私たちの住む世界、人間界のお隣には、ファンタジーでお馴染みの魔界が当然のように存在しています。

けれど数多あるゲームやアニメでありがちな、レッツゴー世界征服とかは今の時点では起きていません。



昔はそうではなかったらしいのですけれど、人間界の偉い人と、向こうの偉い人ーーーつまり、魔王様とが協定を結んだことから、私たちの交流は始まったそうです。



私たち人類と魔族と呼ばれる人たちが敵対していたのは、もう今となっては大昔の話。

今現在、人類と魔族は手を取り合って暮らしています。

向こうから出稼ぎや観光に来る人も多く、またその逆も然り。今や魔界と人間界はご近所感覚で訪れる事ができます。



ですが、ここで大問題がひとつ。

魔族は、普通の人間の目には見えないのです。

いえ、見えることは見えるのです。



人間の姿に「化けた」状態で。



大昔に交わされた協定の中には、魔族は人間の姿に化けて暮らすこと、と記されています。

これは、人間側の偉い人が提示した条件らしいです。なんでも、人間を怖がらせないように、とのことですが、本当の事はわかりません。



それに人間に化けるなど、いくつもの魔法を扱える魔族にとっては造作もないことです。



そりゃあ数多の種族がいる魔族ですから、化ける人間の姿もまちまちです。基本的に見分けはつきません。ええ、つかない……はず、なんですが……。



どういう訳か私には、それが見えてしまうのです。それこそ、物心つく前からです。

どれだけ精巧に化けようと、どれだけ手を尽くそうと、私には見えるのです。視えてしまうのです。

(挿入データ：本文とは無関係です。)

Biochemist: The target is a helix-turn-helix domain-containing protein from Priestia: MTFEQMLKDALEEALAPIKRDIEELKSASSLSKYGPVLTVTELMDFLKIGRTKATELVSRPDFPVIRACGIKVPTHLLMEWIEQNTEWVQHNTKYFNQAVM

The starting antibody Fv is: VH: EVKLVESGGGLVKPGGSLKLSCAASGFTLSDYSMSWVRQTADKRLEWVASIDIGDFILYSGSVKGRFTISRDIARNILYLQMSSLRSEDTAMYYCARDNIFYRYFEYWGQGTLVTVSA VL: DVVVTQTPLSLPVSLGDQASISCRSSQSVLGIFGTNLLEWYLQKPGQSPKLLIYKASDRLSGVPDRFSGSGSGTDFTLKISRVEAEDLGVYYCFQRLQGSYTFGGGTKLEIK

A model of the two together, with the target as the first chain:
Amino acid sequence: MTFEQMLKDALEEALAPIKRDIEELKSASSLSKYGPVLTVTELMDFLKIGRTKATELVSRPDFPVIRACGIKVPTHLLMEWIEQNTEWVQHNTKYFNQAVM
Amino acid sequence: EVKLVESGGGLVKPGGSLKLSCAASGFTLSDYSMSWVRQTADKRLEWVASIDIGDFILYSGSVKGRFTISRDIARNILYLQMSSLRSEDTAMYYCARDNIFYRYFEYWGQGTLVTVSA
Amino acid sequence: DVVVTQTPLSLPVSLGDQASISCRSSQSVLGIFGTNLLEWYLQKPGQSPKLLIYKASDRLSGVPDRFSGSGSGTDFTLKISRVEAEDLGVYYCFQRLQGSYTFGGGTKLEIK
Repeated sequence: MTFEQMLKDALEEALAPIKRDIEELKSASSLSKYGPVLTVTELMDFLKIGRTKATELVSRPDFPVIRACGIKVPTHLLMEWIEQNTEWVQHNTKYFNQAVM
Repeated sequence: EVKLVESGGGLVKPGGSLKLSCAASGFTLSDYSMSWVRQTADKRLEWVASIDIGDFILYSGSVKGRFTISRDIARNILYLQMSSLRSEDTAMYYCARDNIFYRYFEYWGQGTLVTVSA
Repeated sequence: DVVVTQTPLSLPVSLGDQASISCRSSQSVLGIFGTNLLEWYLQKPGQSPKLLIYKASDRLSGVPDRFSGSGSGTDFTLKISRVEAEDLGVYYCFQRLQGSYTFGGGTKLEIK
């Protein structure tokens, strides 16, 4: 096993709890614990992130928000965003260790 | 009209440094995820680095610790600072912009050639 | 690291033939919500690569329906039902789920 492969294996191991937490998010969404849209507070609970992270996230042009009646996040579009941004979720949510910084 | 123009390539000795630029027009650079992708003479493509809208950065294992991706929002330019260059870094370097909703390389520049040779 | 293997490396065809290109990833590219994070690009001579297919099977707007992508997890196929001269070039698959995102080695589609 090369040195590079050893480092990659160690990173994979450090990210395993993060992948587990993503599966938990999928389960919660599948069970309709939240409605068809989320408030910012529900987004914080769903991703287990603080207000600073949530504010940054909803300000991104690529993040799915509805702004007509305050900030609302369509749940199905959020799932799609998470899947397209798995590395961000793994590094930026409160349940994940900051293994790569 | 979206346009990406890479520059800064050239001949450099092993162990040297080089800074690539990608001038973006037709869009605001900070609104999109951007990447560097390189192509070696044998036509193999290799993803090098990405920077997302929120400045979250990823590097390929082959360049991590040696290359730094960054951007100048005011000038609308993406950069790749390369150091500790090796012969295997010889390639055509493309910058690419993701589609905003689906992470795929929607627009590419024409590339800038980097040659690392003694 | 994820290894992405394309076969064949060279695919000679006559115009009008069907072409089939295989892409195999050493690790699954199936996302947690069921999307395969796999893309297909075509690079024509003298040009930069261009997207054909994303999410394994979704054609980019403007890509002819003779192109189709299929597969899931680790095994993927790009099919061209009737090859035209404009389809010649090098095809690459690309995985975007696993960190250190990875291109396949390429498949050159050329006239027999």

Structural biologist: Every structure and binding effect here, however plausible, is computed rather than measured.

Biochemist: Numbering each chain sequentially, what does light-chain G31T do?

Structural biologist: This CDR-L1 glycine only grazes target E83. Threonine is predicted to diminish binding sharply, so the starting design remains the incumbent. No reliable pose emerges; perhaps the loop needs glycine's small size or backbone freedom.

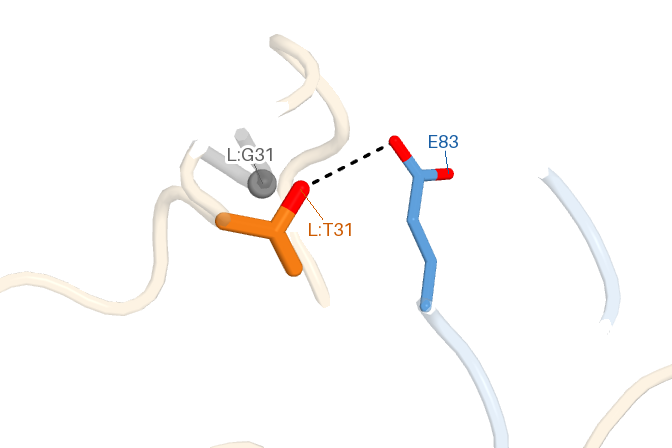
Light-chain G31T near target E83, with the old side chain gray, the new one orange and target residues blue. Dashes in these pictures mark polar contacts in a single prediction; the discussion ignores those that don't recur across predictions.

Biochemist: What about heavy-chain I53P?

魔族の皆さんが嫌いな訳ではありませんけれど、突然目の前に現れたり、横に並ばれると結構来るものがあります。常時お化け屋敷にいるような感覚です。



いや、だって、ちょっと想像してみてくださいよ。

エリートサラリーマンしてるリザードマンとかセーラー服着てプリクラ撮ってるゴブリンとか奥さまの井戸端会議に混じってるフリルのエプロン付けた餓者髑髏(がしゃどくろ)とか。



怖い云々よりシュールすぎるでしょう。餓者髑髏の時は本気で二度見しましたけど。こんなものが常時見えるんですよ?テレビ越しだろうと写真越しだろうと見えるんですよ?見えなくなりたいと何度思ったことでしょう。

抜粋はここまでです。